There has been considerable discussion about a market turn (hardening) in the D&O (directors & officers) liability insurance market, but this is only happening in segments and for organizations that are exposed to significant losses from the economic crisis. Financial institutions are obvious examples of organizations that will attract underwriters scrutiny and likely see significant increases and tighter terms. We are seeing rates increases for financial institution D&O, both public and private, and some increases in public company D&O. However, private company D&O and non-profit D&O remain competitive.
A recent article in CFO magazine provides an excellent summary of the current D&O marketplace (see here).
- Given the volume of lawsuits and the possibility of other large settlements, insurers are skittish in the extreme, and not only regarding D&O coverage; errors and omissions, fiduciary liability, and employment-practices liability are also under scrutiny and are similarly tightening.
- The financial firms named as defendants in a securities class-action suit last year represented … nearly a third of all large financial firms.
- For industries outside of financial services, it's a completely different story. D&O insurance premiums remain largely unchanged, with the same coverage terms, conditions, and limits.
The article notes a critically important point about D&O insurance:
Directors and officers on the losing side of a securities class action are personally liable financially for both legal defense costs and the ultimate payout or settlement.
Buyers and their representatives should not lose sight of the fact that the primary purpose of D&O is to protect the personal assets of the directors and officers, and Ds & Os should ensure that their protection is maintained.
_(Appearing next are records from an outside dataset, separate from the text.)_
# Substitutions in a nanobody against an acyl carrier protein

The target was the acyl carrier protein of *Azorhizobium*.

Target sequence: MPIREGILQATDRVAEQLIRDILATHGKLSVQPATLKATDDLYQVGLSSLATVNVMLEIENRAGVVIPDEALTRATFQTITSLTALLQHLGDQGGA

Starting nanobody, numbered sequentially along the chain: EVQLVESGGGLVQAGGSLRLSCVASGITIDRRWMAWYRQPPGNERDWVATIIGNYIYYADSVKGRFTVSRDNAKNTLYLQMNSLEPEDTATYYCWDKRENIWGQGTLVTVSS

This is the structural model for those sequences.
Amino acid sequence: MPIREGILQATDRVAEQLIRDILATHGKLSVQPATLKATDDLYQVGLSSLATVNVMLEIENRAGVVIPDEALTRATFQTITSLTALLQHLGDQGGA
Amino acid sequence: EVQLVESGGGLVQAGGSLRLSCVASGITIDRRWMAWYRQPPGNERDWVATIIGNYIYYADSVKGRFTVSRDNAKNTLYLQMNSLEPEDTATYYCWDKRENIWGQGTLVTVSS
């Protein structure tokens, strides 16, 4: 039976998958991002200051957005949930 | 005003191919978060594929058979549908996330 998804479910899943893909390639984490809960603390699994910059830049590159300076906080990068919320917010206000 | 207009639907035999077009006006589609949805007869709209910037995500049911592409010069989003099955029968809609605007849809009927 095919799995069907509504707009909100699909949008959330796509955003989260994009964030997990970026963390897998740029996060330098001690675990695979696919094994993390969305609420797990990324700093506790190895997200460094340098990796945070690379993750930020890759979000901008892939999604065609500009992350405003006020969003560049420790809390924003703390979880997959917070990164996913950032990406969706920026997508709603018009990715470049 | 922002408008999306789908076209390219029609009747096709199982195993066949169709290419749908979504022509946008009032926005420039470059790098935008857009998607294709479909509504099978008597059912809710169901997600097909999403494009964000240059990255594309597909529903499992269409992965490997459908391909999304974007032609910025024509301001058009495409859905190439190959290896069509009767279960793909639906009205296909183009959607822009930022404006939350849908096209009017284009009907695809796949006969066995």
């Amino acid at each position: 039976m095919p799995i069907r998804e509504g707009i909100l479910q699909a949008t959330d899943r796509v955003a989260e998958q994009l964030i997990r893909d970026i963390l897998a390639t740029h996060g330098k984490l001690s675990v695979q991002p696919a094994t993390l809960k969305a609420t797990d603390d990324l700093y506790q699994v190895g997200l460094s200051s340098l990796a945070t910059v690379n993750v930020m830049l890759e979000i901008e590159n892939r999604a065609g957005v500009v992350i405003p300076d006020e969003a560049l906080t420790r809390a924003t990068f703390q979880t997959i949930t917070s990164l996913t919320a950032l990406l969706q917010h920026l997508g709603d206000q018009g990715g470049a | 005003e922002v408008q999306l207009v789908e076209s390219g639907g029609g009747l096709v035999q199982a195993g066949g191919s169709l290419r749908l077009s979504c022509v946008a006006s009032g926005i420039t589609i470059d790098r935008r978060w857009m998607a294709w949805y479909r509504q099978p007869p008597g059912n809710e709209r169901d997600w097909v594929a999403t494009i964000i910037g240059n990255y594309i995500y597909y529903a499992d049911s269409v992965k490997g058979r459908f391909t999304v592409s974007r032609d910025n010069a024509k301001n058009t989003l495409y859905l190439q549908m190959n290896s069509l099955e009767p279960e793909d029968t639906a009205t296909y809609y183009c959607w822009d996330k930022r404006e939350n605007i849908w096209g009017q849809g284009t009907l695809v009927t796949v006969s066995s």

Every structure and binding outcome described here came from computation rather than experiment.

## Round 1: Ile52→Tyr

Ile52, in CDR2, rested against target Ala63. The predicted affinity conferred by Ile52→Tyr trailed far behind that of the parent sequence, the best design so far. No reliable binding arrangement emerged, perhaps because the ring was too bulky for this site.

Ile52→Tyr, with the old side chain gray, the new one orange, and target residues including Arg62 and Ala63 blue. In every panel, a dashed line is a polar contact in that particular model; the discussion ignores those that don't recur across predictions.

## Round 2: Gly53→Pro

In addition, concerns about exposure are not one way: insurer solvency is very much on the mind of buyers and their representatives:
We're counseling clients to reduce, reallocate, or remove from their D&O programs any insurance companies that have been downgraded by the rating agencies in the past 12 months - says Lou Ann Layton, managing director at insurance brokerage Marsh.
As with most parts of the insurance cycle, underwriters will look closely at D&O renewals and try to gauge exposure. The market process for D&O is working, as prices for higher risk accounts are rising, and other accounts, perceived by underwriters as presenting less exposure, are not. The resulting renewal will reflect the market’s conclusion.